Des manifestants, rassemblés à proximité de la Cour suprême à Varsovie, protestent contre le projet de réforme de la justice, le 25 juillet. | KACPER PEMPEL / REUTERS

Bruxelles a encore durci le ton mercredi 26 juillet contre la Pologne, se disant « prête à déclencher immédiatement » la procédure pouvant suspendre ses droits de vote dans l’Union européenne, en cas de révocation des juges de la Cour suprême du pays.

La Commission européenne avait lancé une première salve d’avertissements la semaine précédente, en demandant la suspension des réformes controversées de la justice du gouvernement conservateur polonais, accusées de menacer l’indépendance de la justice et contestées par des manifestations massives.

« Des choses ont changé en Pologne » depuis, a admis le vice-président de la Commission, Frans Timmermans, en référence au veto inattendu qu’a utilisé lundi le président Andrzej Duda, issu du parti au pouvoir. Mais les préoccupations de l’exécutif européen sont loin d’être éteintes, a prévenu M. Timmermans, inquiet de voir certaines mesures controversées réapparaître dans les prochaines versions des lois bloquées par le veto présidentiel.

L’article 7, « l’arme nucléaire » de l’UE

Concernant en particulier la réforme de la Cour suprême, il a demandé « aux autorités polonaises de ne prendre aucune mesure pour révoquer ou mettre à la retraite forcée les juges de la Cour suprême ». « Si une telle mesure est prise, la Commission est prête à déclencher immédiatement la procédure de l’article 7 », a averti M. Timmermans.

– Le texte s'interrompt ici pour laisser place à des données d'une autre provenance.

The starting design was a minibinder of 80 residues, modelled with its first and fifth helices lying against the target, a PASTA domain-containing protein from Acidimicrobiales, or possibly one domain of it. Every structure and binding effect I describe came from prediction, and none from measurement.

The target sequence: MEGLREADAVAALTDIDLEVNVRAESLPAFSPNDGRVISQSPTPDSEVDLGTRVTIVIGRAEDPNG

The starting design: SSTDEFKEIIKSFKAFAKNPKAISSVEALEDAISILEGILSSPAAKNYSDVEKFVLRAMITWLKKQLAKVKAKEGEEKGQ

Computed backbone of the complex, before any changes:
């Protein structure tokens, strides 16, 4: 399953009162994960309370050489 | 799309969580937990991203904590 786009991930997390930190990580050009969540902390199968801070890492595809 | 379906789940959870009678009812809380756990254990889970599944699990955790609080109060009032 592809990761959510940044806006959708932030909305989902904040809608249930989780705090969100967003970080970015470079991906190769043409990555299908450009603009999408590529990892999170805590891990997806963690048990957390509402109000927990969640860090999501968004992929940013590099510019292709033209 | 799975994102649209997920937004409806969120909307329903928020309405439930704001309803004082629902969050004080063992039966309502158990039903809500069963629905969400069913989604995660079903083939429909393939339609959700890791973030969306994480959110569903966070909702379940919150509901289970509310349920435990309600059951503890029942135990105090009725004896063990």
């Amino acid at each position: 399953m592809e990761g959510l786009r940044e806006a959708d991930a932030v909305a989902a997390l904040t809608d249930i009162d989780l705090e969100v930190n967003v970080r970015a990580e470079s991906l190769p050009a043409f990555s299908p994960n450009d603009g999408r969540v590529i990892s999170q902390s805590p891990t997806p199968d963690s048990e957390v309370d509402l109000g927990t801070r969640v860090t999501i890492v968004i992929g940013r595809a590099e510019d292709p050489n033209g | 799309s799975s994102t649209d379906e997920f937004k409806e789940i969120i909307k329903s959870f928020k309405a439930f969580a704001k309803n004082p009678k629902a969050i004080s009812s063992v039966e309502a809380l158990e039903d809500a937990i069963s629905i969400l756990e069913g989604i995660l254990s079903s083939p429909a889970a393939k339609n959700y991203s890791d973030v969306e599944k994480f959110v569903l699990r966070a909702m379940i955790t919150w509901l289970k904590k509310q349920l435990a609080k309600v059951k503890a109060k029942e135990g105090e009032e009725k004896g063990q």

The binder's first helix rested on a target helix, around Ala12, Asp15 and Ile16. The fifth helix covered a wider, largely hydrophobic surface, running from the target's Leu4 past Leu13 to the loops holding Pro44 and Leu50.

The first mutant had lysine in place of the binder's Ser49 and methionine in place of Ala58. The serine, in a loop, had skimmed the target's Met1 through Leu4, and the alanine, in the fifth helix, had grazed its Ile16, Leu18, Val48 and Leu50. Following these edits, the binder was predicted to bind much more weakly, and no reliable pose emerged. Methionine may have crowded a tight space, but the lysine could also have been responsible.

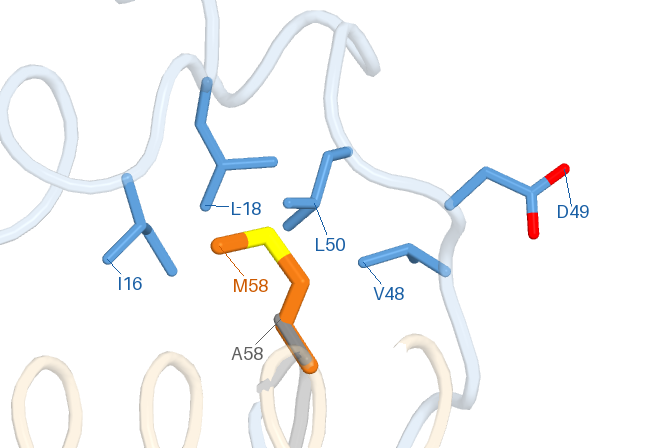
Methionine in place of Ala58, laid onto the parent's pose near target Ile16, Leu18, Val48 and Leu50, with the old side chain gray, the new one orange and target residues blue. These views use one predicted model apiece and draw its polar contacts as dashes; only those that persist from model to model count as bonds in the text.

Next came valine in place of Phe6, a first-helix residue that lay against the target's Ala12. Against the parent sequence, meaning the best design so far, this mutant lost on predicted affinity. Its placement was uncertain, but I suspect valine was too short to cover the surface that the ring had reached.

Cet article du traité de l’UE, qui n’a encore jamais été utilisé, est souvent décrit comme « l’arme nucléaire » dans la panoplie de mesures que peut prendre l’Union contre l’un de ses membres. Au terme d’une procédure complexe, il peut déboucher sur une suspension des droits de vote d’un pays au sein du Conseil de l’Union, l’instance regroupant les 28 Etats membres.

La Commission a donné mercredi un mois à la Pologne pour répondre à une nouvelle « recommandation » contre les risques pesant sur l’Etat de droit, l’une des valeurs fondamentales de l’UE. L’exécutif européen a par ailleurs annoncé qu’il allait déclencher une procédure d’infraction – une mesure plus habituelle, pouvant mener à des sanctions financières – contre Varsovie, dès la publication officielle de sa nouvelle loi sur l’organisation des juridictions de droit commun, contre laquelle le président polonais n’a pas usé de son droit de veto. Selon Bruxelles, cette réforme des tribunaux ordinaires contient des mesures discriminatoires, avec des âges différents de départ à la retraite pour les hommes et les femmes.

Varsovie dénonce un « chantage »

Les menaces européennes ont rapidement fait réagir le porte-parole du gouvernement polonais, Rafal Bochenek :

« Nous n’accepterons aucun chantage de la part des fonctionnaires de l’UE, en particulier un chantage qui n’est pas fondé sur des faits. Toutes les lois préparées par le Parlement polonais sont conformes à la Constitution et aux règles démocratiques. Nous regrettons que M. Timmermans, ne connaissant pas les projets de loi et la législation polonaise, formule une critique injuste envers la Pologne. »

De son côté, le vice-ministre des affaires étrangères chargé des affaires européennes, Konrad Szymanski, a déclaré que « la Commission européenne devrait prendre en compte à un degré plus important dans ses délibérations le fait que l’organisation de la justice relève de la compétence des Etats membres, qui prennent leurs propres décisions dans le cadre de leur propre processus politique et législatif ».

Le président Andrzej Duda a créé la surprise en mettant lundi son veto à deux lois visées par Bruxelles, l’une portant sur la Cour suprême, et l’autre sur le Conseil national de la magistrature, prévoyant que ses membres seront désormais choisis par le Parlement. Les deux lois devront être renvoyées devant le Parlement et il faudrait une majorité des trois cinquièmes, que le parti Droit et Justice (PiS, au pouvoir) n’a pas, pour les adopter sous leur forme actuelle.

Irrités par le veto présidentiel, les dirigeants nationalistes du PiS ont signifié qu’ils n’avaient pas l’intention de faire machine arrière, malgré les appels venus de la rue, de Bruxelles et de Washington.